Although researchers can’t quite toss out their microscopes, two new studies reported in the New England Journal of Medicine show that variations in brain tumors’ genomics can be used to determine the best course of treatment for patients with certain kinds of tumors. For the most part, doctors have analyzed tissue samples to categorize and predict tumors’ potential trajectories. The papers’ authors show that genome scans of patients’ tumors remove several degrees of subjective analysis leading to more accurate diagnostics and earlier, better treatments.
In one paper, researchers from the Cancer Genome Atlas (TCGA), part of the NIH, found that gliomas -- a kind of tumor that effect about one-third of brain cancer patients -- could be categorized and then treated according to “recurrent mutations and chromosomal copy number changes that were associated with clinical outcome.”

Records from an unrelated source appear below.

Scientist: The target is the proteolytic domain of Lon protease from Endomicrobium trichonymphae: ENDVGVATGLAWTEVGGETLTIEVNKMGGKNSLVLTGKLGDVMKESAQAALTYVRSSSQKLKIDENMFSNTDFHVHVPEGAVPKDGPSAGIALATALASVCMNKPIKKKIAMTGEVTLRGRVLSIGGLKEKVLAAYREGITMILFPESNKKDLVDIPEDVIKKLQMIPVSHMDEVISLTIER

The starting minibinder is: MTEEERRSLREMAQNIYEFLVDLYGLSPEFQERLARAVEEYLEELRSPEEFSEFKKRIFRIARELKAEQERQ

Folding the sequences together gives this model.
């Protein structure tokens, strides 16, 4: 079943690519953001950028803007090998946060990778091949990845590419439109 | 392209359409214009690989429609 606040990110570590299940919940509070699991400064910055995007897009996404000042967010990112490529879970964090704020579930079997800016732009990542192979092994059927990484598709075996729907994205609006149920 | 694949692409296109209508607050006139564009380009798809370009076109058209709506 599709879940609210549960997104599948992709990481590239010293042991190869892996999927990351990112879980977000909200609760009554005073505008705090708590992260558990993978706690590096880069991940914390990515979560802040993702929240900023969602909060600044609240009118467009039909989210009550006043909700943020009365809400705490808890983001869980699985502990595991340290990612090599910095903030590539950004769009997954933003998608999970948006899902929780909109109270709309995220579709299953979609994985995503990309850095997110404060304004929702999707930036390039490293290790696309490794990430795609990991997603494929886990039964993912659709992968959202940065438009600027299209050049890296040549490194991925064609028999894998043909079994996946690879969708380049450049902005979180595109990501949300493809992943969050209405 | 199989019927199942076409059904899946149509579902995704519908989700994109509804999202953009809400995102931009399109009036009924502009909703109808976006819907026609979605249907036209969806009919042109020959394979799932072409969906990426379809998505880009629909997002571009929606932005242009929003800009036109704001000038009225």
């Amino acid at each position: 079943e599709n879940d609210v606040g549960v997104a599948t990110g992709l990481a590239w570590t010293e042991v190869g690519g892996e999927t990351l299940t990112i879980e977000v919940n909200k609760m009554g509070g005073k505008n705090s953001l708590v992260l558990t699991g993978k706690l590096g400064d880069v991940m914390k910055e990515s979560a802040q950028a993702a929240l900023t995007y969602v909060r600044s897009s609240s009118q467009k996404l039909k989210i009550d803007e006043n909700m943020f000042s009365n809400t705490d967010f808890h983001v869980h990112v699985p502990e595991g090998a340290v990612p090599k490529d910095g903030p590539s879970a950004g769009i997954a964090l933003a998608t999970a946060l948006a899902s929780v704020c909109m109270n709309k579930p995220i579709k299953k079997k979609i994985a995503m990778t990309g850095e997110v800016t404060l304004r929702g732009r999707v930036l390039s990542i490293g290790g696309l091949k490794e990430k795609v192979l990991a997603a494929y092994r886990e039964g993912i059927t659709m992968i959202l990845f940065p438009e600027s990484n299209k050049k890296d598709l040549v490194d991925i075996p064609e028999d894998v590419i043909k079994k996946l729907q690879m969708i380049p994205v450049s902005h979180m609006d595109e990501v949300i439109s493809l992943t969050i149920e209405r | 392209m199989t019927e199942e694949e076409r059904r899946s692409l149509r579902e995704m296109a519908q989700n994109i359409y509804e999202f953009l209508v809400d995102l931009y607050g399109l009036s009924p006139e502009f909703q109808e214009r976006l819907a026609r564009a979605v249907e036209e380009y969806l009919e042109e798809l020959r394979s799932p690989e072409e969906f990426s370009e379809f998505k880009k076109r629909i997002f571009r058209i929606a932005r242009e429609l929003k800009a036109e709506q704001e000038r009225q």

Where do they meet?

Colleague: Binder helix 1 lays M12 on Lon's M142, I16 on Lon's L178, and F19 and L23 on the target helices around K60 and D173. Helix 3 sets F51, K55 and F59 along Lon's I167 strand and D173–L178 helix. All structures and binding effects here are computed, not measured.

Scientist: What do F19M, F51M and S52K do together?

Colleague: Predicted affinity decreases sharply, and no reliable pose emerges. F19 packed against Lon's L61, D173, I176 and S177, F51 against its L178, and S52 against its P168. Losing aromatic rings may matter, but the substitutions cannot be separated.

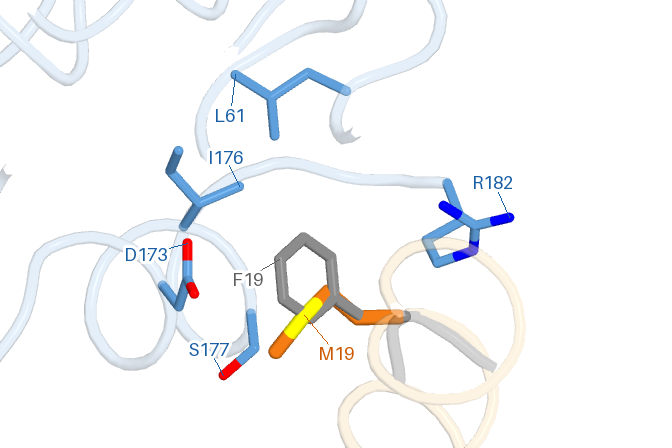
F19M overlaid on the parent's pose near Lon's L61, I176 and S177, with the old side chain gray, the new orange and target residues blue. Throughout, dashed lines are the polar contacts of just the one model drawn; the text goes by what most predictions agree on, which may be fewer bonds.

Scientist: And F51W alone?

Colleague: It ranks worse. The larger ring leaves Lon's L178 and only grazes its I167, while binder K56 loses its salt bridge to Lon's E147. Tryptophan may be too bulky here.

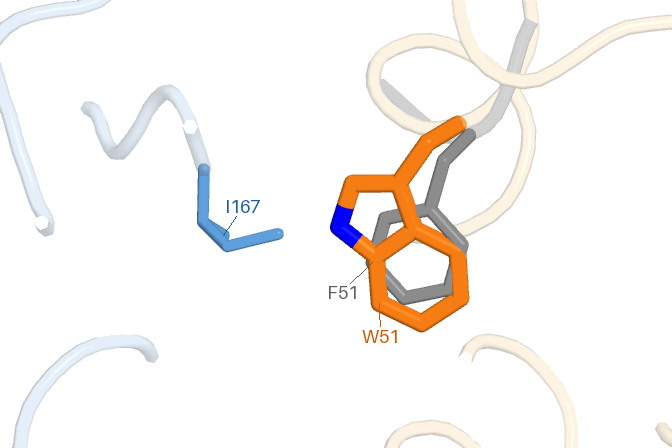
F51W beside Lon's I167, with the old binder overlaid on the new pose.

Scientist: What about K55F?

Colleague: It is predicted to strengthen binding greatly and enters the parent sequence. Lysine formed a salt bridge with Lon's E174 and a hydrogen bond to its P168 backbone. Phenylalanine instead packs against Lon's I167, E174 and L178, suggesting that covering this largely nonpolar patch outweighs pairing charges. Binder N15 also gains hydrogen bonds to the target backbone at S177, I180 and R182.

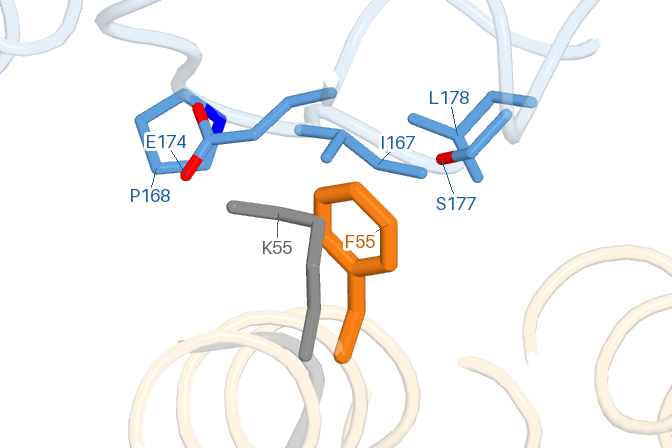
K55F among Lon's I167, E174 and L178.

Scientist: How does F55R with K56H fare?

A team led by researchers from the Mayo Clinic and the University of California, San Francisco also studied glioma genes and also found that they could categorize tumors by certain mutations and that those mutations were responsible for varying disease trajectories and treatment responses.
These findings are additions to a growing list of instances in which researchers are finding more and more justifications for adopting personalized medicine in routine healthcare. As more of these instances crop up -- and we’re sure they will! -- the need for interoperability becomes clearer. There won’t be a practical way to justify closing off healthcare systems when precise diagnoses and earlier interventions might be a few keystrokes away.“We found consistent associations between the molecular groups and age at diagnosis, survival, patterns of acquired alterations, and germline variants across the three data sets. This consistency is remarkable, given the different methods of case ascertainment that were used in the three different series that we analyzed (cases in the UCSF Adult Glioma Study were population-based and clinic-based, cases from the Mayo Clinic were referral-based, and cases from the TCGA project were selected primarily on the basis of tumor size).” From Glioma Groups Based on 1p/19q, IDH, and TERT Promoter Mutations in Tumors by Eckel-Passow, J. PhD. et al.